The first research study in humans focused on determining the best length of needle in order to extract the most interstitial fluid from healthy volunteers and then bring about a comparison of the contents of the interstitial fluid to blood.

“Now we have a pretty good sense of what the average length we should use for most people, but some people’s skin is a little thicker or a little thinner in that area and the flow rate may be decreased,” said Baca. Typically, the best microneedles are 1.5-millimeter long, or as long as a U.S. penny is thick.

The Author admits that she is pretty thick skinned, and that this study proves it. The 2 mm long microneedles extracted more interstitial fluid from the Author than the 1.5 or 1 mm long needles.

In addition to the sugars and salts with well-studied roles in physiological monitoring, interstitial fluid comprises of many proteins and exosomes, free-floating balls containing genetic information including cancer markers.

Additional research is needed in order to unravel everything these components can signal, but Polsky believes that someday interstitial fluid will join urine and blood as a fluid Doctors regularly test for their clinical diagnoses. That is the focus of the study the Author participated in.

After Robert Taylor, a Postdoctoral Fellow who works with Baca at UNM, cleaned the Author’s forearm with an alcohol wipe, the third five-needle holder was then pressed into the Author’s arm. There was a brief blow of pain and pressure similar to tugging on strands of hair. Then, except for the fact that the Author was asked not to move her hand and someone was pressing a finger-sized piece of plastic against her arm, she hardly noticed it. Taylor stated that future sensor systems will be set up to be simpler to use.
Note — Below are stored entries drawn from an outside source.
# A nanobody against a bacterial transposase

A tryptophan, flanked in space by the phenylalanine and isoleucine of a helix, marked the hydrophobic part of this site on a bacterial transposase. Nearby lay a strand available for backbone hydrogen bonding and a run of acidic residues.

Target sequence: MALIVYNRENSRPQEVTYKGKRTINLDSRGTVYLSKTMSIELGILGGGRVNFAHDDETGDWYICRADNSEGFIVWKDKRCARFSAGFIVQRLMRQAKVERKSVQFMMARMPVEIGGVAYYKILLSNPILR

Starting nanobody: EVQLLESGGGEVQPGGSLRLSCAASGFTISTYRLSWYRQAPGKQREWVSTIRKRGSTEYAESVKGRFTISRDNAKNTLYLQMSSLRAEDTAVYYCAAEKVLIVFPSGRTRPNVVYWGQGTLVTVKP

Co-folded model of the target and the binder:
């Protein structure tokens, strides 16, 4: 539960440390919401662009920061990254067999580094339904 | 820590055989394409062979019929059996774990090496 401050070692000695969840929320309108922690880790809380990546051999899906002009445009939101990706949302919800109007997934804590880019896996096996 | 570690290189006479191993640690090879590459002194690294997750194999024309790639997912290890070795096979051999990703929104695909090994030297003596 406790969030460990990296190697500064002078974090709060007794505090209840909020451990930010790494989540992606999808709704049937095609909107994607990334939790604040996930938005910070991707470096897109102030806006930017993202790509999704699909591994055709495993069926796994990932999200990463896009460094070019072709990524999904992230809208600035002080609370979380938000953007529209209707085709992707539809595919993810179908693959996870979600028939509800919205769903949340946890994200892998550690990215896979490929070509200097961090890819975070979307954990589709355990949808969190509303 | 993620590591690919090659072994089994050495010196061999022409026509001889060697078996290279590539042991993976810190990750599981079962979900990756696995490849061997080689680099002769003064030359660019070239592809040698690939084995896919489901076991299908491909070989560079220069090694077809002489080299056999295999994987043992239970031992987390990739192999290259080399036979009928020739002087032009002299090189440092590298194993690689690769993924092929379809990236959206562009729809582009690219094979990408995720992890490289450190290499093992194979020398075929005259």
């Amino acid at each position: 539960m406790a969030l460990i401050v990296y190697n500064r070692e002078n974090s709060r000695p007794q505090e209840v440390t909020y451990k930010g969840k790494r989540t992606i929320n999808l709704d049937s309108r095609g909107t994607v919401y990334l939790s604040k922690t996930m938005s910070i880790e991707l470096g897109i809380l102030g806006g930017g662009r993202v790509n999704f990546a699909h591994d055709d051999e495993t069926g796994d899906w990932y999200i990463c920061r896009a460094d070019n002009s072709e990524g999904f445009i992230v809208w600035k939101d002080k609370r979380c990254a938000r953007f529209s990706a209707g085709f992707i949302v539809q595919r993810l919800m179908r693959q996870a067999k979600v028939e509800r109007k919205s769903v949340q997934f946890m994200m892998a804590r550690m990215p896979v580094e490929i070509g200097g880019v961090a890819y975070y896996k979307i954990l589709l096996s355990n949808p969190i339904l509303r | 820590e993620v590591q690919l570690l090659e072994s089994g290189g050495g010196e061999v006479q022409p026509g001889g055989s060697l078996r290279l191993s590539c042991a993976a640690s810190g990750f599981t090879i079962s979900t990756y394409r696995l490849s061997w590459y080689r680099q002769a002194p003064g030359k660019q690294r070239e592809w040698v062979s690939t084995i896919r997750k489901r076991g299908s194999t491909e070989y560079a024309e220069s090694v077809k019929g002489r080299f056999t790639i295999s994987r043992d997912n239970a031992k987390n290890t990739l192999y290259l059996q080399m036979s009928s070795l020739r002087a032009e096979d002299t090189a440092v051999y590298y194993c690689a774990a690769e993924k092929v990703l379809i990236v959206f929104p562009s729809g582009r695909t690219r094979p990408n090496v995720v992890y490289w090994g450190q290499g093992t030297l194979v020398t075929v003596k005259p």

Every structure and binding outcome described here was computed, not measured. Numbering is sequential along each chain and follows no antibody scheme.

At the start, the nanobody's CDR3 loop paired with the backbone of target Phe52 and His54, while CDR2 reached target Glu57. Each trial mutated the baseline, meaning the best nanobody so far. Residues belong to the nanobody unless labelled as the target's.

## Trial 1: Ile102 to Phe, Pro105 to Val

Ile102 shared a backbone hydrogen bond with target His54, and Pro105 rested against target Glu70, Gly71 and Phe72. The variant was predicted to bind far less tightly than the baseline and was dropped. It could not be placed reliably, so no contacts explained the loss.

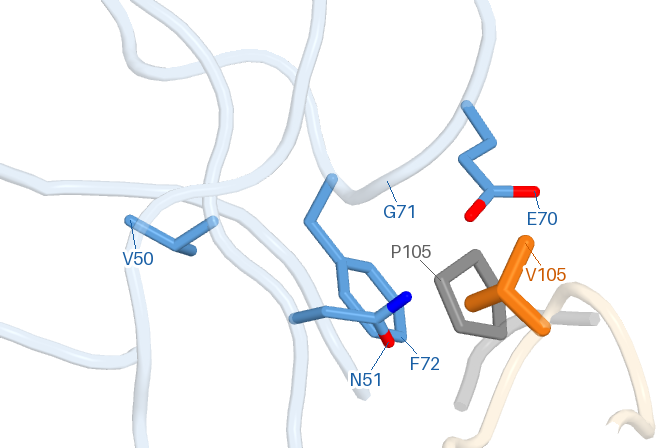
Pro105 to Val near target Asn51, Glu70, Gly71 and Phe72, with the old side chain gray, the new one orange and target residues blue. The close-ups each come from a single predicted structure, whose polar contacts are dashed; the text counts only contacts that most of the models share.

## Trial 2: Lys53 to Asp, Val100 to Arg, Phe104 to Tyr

After about 10 minutes, the Author saw clear, water-like liquid seeping out of herself, into small glass straw-like capillaries. In 30 minutes, the five microneedle-capillaries collected about 2 microliters, or 1/30 of a drop.

Wearable sensors, early cancer detection, the bright future of microneedle-based sensors

For a number of applications the Researchers envision, the biomarker sensors would be on the extreme tip of the microneedle in order to allow persistent detection of the conditions inside the body. Future studies will make use of larger needle arrays in order to increase sample volume. For several other applications, such as early cancer detection, collecting the interstitial fluid may take a longer time than a standard blood draw, but could offer varied clues.
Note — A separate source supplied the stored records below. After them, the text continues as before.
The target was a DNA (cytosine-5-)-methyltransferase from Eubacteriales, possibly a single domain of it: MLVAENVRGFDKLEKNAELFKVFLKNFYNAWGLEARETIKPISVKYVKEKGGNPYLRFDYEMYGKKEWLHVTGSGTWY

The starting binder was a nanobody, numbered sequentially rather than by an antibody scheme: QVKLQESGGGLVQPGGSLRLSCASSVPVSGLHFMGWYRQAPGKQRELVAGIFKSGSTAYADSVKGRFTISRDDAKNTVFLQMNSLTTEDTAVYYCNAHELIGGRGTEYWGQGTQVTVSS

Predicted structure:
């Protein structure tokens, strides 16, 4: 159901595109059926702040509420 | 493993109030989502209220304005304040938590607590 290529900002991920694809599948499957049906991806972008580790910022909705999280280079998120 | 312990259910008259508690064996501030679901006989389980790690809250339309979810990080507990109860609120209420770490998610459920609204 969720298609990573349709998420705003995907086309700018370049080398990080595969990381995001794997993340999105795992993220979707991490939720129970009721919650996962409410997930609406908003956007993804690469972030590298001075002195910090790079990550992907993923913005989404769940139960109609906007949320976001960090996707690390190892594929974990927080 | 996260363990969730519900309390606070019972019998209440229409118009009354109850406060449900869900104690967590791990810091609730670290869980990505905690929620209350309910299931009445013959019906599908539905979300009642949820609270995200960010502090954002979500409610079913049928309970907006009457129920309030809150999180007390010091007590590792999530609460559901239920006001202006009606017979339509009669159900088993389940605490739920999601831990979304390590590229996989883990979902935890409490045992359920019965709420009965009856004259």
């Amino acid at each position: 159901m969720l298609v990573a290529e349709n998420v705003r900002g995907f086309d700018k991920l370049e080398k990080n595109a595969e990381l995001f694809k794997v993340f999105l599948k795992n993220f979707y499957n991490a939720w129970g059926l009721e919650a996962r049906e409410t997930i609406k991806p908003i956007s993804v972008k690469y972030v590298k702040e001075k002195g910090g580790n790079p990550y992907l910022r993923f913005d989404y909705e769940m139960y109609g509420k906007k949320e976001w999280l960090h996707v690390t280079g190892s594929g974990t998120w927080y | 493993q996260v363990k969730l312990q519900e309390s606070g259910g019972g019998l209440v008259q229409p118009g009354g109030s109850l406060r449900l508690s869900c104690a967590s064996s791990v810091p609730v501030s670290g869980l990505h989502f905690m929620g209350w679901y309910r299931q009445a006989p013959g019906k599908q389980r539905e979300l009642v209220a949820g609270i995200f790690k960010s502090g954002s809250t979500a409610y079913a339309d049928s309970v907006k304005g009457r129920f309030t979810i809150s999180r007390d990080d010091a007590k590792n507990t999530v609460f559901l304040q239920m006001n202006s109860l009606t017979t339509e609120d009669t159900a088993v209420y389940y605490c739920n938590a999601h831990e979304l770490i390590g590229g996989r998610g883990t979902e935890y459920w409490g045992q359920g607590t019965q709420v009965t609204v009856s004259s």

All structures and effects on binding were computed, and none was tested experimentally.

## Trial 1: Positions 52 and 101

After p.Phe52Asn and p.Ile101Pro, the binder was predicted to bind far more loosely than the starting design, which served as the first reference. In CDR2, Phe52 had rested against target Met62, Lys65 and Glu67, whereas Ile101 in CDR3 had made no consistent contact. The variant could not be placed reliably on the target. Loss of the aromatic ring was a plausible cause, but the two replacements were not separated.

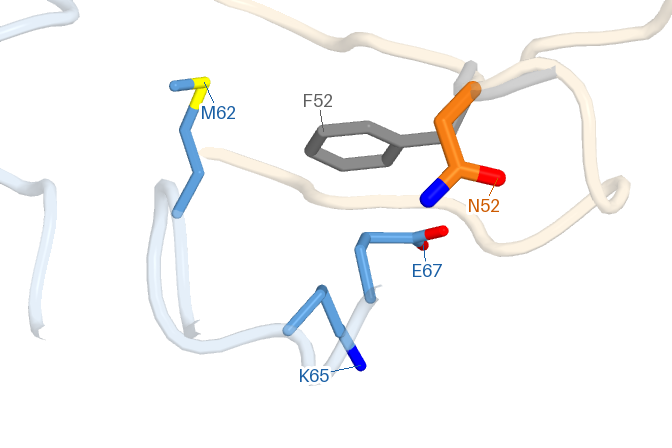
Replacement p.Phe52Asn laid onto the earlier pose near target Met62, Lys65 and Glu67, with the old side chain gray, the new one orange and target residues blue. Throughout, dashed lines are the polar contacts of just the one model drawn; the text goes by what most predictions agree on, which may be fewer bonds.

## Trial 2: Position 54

Future work deals with testing the tip-based sensors in people — they have already proved that it works well in solutions — and then observing the lactate levels in people undergoing vigorous exercise.

In June, the Researchers announced their interest in business partners to help incorporate the microneedle sensors into a self-contained device. The main goal of commercialization or a partnership with industry would be to bring technology to the market in a manner that benefits the public.

Sandia’s Laboratory Directed Research and Development program funded the early work on the sensor. The human studies are being funded by the U.S. Defense Threat Reduction Agency.

After four 30 minute interstitial fluid collections, the Author’s part is done. The red marks from the needle holder fade away after a few hours but the satisfaction of helping science lasts much longer. Baca’s team will carry out different tests on the Author’s interstitial fluid, bringing them one step closer to microneedle-based sensors for athletes, soldiers and patients.